Prompt: Among the entries below, only the lines starting at the one with "# A minibinder for ribosomal protein uL18" and ending at the one with "The starting design", both included, are to be printed exactly.
####
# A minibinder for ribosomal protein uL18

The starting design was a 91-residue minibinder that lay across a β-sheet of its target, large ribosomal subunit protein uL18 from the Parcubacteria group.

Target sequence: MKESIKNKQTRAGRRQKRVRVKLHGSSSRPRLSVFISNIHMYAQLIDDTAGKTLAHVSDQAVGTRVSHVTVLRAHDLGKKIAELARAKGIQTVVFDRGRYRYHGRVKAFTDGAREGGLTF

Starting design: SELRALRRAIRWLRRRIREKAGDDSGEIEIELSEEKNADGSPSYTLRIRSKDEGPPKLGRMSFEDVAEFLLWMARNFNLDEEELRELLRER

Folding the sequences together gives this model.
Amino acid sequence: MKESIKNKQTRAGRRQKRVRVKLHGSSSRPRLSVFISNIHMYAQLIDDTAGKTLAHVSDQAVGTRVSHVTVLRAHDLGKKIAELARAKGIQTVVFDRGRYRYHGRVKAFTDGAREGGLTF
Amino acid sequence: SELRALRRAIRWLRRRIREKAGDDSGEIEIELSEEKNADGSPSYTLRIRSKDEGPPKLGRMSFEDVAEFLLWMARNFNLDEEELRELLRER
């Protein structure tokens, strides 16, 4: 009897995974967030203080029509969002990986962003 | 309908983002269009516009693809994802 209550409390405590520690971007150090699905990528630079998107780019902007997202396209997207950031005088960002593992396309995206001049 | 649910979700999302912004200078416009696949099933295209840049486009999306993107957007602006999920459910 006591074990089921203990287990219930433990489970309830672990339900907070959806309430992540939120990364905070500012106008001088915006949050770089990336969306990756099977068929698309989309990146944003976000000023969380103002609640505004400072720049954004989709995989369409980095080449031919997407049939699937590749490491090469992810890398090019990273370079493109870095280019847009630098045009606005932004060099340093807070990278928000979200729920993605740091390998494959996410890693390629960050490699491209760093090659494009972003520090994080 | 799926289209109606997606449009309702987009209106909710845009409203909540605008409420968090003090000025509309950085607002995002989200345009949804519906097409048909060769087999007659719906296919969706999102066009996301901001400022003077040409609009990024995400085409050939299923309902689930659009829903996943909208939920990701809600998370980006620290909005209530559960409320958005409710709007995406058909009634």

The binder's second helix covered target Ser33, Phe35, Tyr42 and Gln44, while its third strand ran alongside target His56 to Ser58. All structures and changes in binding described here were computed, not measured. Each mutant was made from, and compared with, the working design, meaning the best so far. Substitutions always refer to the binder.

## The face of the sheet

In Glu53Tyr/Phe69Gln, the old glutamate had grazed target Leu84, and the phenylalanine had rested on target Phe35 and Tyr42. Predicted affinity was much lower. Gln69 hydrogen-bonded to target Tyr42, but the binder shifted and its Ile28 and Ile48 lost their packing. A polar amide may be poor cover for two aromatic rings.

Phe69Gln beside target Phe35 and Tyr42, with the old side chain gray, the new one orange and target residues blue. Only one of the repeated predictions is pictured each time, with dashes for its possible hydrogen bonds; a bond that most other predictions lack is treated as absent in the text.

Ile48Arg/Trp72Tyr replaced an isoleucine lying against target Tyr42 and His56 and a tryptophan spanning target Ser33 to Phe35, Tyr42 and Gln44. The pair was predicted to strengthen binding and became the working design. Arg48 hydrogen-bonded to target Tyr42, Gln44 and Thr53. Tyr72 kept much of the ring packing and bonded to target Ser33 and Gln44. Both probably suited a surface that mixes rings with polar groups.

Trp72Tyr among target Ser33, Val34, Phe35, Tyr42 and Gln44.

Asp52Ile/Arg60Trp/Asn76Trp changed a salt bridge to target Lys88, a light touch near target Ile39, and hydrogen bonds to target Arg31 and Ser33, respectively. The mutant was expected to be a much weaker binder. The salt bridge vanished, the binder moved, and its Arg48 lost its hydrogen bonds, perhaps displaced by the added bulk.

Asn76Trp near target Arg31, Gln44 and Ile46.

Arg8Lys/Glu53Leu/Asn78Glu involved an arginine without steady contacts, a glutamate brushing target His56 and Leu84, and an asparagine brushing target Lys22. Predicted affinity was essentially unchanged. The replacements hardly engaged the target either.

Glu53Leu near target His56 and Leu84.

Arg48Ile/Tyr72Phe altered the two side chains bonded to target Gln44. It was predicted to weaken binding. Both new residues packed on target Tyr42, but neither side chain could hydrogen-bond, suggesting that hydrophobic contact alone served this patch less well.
####
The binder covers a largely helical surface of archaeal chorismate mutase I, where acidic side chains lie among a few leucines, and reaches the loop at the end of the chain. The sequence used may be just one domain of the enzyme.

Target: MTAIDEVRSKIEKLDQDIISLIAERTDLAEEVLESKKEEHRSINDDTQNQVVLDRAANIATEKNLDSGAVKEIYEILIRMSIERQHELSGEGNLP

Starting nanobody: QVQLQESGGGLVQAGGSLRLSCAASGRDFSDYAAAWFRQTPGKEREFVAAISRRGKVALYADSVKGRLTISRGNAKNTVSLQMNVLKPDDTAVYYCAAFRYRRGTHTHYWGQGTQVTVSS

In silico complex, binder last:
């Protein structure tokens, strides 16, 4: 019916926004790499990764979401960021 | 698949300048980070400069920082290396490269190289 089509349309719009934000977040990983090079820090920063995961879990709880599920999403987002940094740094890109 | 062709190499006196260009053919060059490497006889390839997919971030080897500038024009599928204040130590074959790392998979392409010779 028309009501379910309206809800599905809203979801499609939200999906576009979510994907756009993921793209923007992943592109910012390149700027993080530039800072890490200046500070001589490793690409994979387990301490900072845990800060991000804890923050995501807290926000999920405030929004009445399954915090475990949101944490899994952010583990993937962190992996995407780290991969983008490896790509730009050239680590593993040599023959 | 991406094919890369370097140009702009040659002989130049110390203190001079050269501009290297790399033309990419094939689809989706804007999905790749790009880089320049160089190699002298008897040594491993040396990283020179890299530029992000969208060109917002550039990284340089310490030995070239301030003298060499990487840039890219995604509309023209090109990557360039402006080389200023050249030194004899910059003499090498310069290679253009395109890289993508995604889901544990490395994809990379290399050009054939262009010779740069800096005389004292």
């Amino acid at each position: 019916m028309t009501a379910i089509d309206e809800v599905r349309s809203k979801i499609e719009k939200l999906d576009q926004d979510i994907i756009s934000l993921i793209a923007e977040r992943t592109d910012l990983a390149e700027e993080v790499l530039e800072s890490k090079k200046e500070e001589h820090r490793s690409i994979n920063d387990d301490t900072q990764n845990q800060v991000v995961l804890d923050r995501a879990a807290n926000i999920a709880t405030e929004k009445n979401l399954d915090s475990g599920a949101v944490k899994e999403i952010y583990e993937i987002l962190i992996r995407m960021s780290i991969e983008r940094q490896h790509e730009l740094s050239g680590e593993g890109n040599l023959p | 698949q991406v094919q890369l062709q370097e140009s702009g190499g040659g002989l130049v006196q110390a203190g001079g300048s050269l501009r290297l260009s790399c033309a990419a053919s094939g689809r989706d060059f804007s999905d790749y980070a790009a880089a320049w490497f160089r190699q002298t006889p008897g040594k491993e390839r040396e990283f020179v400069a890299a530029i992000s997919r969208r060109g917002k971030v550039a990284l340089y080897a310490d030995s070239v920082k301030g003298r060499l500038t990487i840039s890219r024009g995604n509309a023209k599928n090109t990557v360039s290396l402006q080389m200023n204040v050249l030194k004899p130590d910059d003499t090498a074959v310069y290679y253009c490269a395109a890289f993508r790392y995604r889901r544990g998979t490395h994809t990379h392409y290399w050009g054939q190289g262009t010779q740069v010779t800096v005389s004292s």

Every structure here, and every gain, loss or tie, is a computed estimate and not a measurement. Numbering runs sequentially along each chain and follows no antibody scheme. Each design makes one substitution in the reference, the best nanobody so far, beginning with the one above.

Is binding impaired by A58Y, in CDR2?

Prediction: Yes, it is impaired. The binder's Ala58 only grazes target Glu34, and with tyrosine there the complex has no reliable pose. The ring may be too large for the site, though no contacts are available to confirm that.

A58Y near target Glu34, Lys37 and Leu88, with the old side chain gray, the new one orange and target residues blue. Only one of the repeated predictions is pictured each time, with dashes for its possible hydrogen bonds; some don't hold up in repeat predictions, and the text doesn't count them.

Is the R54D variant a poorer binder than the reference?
####
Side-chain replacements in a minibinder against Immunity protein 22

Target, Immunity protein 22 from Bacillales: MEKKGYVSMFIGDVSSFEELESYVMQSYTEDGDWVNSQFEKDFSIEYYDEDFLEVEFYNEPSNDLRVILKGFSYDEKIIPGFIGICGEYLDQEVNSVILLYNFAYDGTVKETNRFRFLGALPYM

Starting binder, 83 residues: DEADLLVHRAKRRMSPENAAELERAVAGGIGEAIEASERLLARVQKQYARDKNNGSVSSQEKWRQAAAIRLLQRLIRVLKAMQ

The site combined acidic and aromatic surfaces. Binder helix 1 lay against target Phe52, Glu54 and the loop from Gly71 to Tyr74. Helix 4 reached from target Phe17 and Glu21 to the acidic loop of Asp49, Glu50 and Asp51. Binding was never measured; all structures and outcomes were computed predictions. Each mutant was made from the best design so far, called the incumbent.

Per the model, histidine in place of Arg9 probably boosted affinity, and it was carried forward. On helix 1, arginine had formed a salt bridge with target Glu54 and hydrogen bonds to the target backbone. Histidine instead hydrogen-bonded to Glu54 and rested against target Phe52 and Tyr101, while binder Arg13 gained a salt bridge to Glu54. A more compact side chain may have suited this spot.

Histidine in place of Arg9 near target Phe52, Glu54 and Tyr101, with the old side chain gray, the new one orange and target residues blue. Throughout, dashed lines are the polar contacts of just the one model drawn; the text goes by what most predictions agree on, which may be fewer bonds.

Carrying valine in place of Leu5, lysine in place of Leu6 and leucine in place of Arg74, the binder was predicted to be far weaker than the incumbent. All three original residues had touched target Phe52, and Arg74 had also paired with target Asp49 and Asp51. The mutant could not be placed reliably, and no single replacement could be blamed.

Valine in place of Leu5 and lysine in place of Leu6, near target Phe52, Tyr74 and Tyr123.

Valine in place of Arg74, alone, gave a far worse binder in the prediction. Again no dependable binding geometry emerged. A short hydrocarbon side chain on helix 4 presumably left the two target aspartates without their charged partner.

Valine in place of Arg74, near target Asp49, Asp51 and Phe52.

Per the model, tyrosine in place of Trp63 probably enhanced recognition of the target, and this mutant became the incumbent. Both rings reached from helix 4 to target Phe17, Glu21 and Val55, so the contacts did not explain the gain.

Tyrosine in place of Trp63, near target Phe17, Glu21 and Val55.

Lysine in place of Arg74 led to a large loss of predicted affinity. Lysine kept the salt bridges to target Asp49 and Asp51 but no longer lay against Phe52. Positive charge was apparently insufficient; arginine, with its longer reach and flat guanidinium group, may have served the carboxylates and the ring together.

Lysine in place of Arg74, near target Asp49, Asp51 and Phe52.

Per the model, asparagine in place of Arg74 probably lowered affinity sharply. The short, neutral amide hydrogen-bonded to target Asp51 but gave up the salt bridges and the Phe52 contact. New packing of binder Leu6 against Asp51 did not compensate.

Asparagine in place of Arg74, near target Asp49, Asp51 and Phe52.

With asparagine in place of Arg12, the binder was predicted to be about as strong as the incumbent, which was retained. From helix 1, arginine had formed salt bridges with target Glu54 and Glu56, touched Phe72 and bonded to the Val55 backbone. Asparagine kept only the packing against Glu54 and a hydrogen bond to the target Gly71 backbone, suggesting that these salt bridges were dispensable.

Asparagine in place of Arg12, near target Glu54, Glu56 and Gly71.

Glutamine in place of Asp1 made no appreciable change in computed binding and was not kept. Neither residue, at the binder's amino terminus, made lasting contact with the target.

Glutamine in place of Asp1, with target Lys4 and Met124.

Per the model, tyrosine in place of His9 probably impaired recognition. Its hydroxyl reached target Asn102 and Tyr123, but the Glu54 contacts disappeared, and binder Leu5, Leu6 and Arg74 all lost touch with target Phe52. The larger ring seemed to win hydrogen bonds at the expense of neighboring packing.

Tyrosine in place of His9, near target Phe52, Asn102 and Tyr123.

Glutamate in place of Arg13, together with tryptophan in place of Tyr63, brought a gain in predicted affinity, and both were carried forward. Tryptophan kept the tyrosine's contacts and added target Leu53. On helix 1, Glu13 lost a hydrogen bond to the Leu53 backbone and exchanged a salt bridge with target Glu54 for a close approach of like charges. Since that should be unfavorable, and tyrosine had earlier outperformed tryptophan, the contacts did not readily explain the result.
####
Worked solution:
# A minibinder for ribosomal protein uL18

The starting design was a 91-residue minibinder that lay across a β-sheet of its target, large ribosomal subunit protein uL18 from the Parcubacteria group.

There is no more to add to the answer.